Task data>

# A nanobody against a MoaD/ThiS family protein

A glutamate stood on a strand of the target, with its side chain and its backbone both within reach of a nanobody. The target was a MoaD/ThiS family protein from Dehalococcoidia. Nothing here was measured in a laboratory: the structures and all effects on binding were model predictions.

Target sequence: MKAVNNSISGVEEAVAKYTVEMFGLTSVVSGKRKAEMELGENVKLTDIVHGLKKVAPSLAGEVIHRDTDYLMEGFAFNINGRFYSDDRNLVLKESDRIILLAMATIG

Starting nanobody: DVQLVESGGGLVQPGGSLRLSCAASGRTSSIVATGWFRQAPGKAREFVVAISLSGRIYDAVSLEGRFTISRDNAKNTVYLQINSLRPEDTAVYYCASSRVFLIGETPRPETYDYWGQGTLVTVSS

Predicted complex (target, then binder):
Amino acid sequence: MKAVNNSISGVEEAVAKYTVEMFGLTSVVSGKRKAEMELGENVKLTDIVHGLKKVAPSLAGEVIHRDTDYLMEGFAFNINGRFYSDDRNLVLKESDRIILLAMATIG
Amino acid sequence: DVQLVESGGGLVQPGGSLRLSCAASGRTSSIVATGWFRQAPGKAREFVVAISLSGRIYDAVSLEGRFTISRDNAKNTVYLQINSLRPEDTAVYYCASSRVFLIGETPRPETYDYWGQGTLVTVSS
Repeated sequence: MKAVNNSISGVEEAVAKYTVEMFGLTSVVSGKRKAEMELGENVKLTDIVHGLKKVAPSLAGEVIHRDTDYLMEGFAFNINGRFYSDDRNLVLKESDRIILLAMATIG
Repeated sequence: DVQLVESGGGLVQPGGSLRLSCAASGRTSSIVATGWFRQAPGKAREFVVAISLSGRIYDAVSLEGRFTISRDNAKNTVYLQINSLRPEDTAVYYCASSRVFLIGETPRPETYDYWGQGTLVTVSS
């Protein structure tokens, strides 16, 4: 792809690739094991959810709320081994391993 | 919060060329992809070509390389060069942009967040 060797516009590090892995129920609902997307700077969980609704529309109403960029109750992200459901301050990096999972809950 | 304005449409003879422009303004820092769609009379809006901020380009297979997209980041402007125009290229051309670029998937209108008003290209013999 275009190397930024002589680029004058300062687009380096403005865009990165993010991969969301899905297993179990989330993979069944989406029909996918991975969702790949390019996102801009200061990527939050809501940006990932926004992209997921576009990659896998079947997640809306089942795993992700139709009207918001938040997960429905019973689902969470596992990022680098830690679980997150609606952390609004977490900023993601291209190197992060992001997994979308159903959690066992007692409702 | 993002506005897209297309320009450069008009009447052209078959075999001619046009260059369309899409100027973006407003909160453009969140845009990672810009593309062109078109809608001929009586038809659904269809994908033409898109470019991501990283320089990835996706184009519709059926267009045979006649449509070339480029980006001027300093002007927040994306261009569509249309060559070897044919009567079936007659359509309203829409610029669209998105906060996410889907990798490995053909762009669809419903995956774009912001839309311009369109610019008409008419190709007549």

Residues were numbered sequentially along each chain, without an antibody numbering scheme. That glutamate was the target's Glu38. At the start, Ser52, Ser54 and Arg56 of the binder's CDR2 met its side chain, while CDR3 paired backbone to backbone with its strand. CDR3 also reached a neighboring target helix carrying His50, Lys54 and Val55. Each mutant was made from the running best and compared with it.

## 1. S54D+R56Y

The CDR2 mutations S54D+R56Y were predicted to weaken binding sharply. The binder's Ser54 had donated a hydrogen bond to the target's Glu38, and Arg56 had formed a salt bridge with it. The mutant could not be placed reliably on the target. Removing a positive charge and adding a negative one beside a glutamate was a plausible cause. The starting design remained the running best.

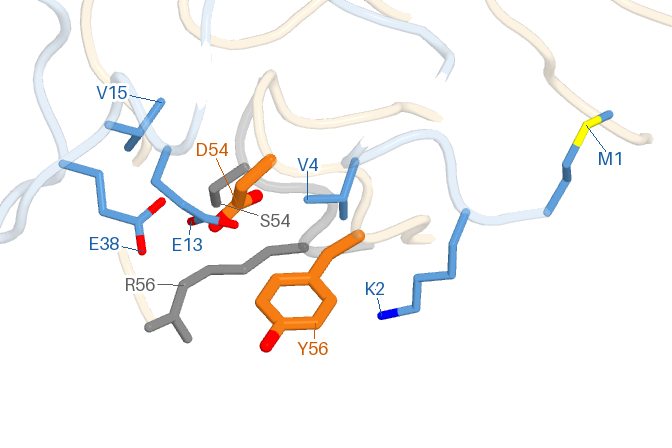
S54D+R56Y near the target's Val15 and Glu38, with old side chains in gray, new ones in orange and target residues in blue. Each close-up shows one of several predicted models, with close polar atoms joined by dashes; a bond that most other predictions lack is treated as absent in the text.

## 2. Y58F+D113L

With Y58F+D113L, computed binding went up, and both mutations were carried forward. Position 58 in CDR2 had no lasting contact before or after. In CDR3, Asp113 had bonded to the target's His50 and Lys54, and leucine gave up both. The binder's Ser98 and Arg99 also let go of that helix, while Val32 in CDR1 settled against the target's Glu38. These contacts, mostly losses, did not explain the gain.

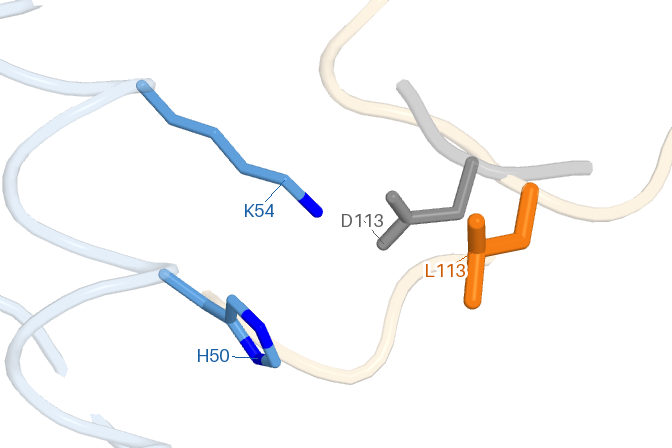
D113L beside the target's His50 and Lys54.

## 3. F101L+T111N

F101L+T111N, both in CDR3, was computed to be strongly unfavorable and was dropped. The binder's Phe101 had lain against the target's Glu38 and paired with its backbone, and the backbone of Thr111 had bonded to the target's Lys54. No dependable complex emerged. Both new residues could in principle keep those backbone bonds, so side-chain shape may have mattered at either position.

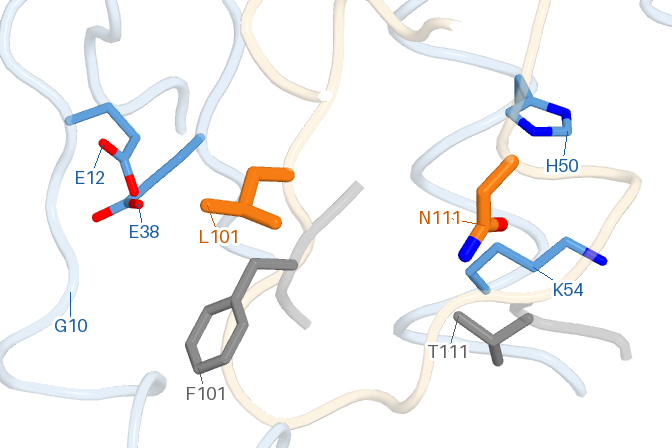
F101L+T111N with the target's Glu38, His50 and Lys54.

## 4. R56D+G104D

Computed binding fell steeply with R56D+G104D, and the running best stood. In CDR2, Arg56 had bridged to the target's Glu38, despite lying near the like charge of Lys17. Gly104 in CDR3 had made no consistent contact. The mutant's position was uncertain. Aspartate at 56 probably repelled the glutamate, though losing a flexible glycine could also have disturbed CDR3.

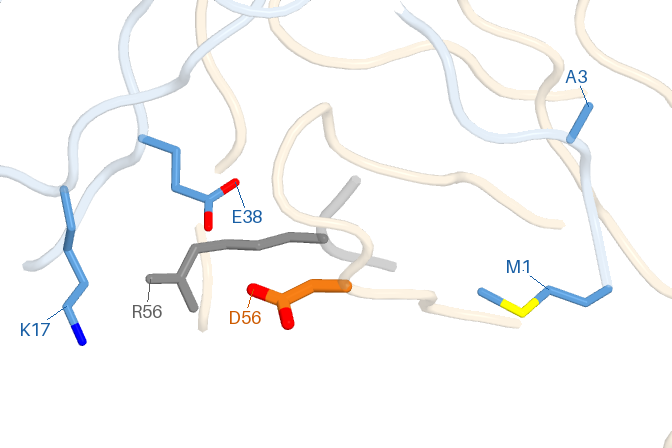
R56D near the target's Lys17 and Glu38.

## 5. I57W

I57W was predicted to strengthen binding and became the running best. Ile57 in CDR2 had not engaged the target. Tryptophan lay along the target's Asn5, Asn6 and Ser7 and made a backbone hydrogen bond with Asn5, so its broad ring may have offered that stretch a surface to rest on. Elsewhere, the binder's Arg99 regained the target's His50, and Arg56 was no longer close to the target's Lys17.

What the task requires> From the data above, copy each line that has the string "nanobody".

Response below>
# A nanobody against a MoaD/ThiS family protein
A glutamate stood on a strand of the target, with its side chain and its backbone both within reach of a nanobody. The target was a MoaD/ThiS family protein from Dehalococcoidia. Nothing here was measured in a laboratory: the structures and all effects on binding were model predictions.
Starting nanobody: DVQLVESGGGLVQPGGSLRLSCAASGRTSSIVATGWFRQAPGKAREFVVAISLSGRIYDAVSLEGRFTISRDNAKNTVYLQINSLRPEDTAVYYCASSRVFLIGETPRPETYDYWGQGTLVTVSS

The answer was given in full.